According to another legend the temple is located at the site where Lord Shiva cut off Lord Brahma's head. The name Kandiyoor comes from name of Shiva Sri Kantan. It is believed that Lord Parasurama renovated the temple and gave tantrik rights to Tharananallur family.

==History==
Kandiyoor and the temple have great significance in Kerala's history. The Kandiyoor temple is the earliest temple about which there is an epigraph about its origin in A.D 823 during the reign of Rajasekhara Varman. There was an era name 'Kandiyoorabdam' from the formation of the temple that was in widespread use until the introduction of Kollavarsham.

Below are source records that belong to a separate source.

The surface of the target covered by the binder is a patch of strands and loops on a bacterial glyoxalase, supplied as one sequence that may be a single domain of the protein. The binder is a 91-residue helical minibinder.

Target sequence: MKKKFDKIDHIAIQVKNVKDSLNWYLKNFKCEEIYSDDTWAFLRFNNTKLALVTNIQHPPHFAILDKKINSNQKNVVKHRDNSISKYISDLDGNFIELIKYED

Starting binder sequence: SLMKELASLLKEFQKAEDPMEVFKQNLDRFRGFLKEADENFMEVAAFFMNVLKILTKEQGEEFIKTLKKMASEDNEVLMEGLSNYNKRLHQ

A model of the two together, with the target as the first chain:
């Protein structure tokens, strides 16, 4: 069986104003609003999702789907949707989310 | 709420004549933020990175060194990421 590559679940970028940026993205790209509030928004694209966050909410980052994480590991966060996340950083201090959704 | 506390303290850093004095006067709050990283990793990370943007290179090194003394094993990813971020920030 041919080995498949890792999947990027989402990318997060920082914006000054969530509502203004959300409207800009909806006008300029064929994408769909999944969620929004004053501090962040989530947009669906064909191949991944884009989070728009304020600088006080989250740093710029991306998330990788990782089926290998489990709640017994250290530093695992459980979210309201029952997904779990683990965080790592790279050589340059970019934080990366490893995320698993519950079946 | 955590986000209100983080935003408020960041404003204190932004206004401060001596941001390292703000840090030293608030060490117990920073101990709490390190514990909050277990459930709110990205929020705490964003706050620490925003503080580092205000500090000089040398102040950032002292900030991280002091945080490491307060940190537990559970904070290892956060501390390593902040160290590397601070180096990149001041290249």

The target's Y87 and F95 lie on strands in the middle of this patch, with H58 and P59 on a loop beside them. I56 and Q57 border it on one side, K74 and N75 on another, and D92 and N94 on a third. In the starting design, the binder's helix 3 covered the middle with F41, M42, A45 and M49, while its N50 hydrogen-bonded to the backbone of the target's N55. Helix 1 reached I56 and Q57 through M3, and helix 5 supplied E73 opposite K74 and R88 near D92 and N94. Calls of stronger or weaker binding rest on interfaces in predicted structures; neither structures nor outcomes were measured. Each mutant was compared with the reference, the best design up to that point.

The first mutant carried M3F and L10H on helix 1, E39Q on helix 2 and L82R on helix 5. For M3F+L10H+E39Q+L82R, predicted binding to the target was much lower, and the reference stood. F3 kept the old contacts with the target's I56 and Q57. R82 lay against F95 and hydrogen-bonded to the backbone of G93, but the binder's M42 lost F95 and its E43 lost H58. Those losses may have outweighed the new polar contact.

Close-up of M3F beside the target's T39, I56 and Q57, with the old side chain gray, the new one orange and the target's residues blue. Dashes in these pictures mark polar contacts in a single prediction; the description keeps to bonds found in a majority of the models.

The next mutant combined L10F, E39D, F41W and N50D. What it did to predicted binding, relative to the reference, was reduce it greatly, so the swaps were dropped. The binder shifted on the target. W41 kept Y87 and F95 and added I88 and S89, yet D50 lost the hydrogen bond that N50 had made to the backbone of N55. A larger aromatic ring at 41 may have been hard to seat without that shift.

It is also believed that there was a Hinayana Buddhist temple near to the Kandiyoor temple installed and managed by kannankara panicker family, It is also believed that it is this displaced Buddha that was retrieved from the nearby paddy fields and placed near the Mavelikkara Sree Krishna Swamy Temple (Buddha Junction) in recent times.

The Kandiyoor inscription (K. E. 393) dated 1218 says that Kandiyoor temple was reconstructed by Rama Kotha Varma of Odanad and the Kalasam ceremony was attended by Unniyachi, wife of Ravi Kerala Varma, King of Venad after deliberations between the three.

Kandiyoor was annexed to Kayamkulam by Kayamkulam Rajah and later to Travancore by Marthanda Varma. It is believed that during the war between Odanadu and Kayamkulam the defeated Kayamkulam Raja surrendered his sword in the temple and left through the rear door which still remains closed after centuries.

The temple is mentioned in Unnuneeli Sandesam written around the 14th century.'

Sri Kandiyur Mahadeva Shastrikal - a Sanskrit Scholar who wrote many Bhashyams for Lalitha Sahasranamam, Lalitha Thrishati etc. lived in Kandiyoor.

==Temple Description==

The primary deity of the temple is Lord Shiva known as Kandiyoorappan (the ruling deity of Kandiyoor). The deity is east facing. The rectangular sanctum santorum is two-tiered and there is a platform in the front for devotees, a feature that is of the Hoysala style. The bottom tier is oval in shape while the top tier is rectangular. The 10 ft Gajaprishta style wall is believed to be constructed by Shiva's Bhoothaganas. There are puranic legend stone scriptures in the temple.

==Deity==
The primary deity, Kandiyoorappan, is believed to be in Kirathamoorthy form. The deity is worshipped as Dakshinamoorthy in the morning, Umamaheshwaran in the noon, Kirathamoorthy in the evening. Deity is worshipped as Panchamukha from North-West corner of Pradakshina Vazhy by viewing five Thazikakudams of Shiva temples and as Vaikathappan (ruling deity of Vaikom) during sunset. The sub-deities in the temple include Vishnu, Parvatheesan, Nagaraja and Nagayakshi, Gosala Krishnan, Sastha, Sankaran, Sreekandan, Vadakkumnathan, Annapoorneswary, Ganapathy, Subrahmanyan, Moola Ganapathy and Brahmarakshas of which Sankara, Sreekanda, Vadakkumnadha, Parvatheesa and Mrityunjaya are Shiva himself. There are six Shivalinga Prathishtas in this temple.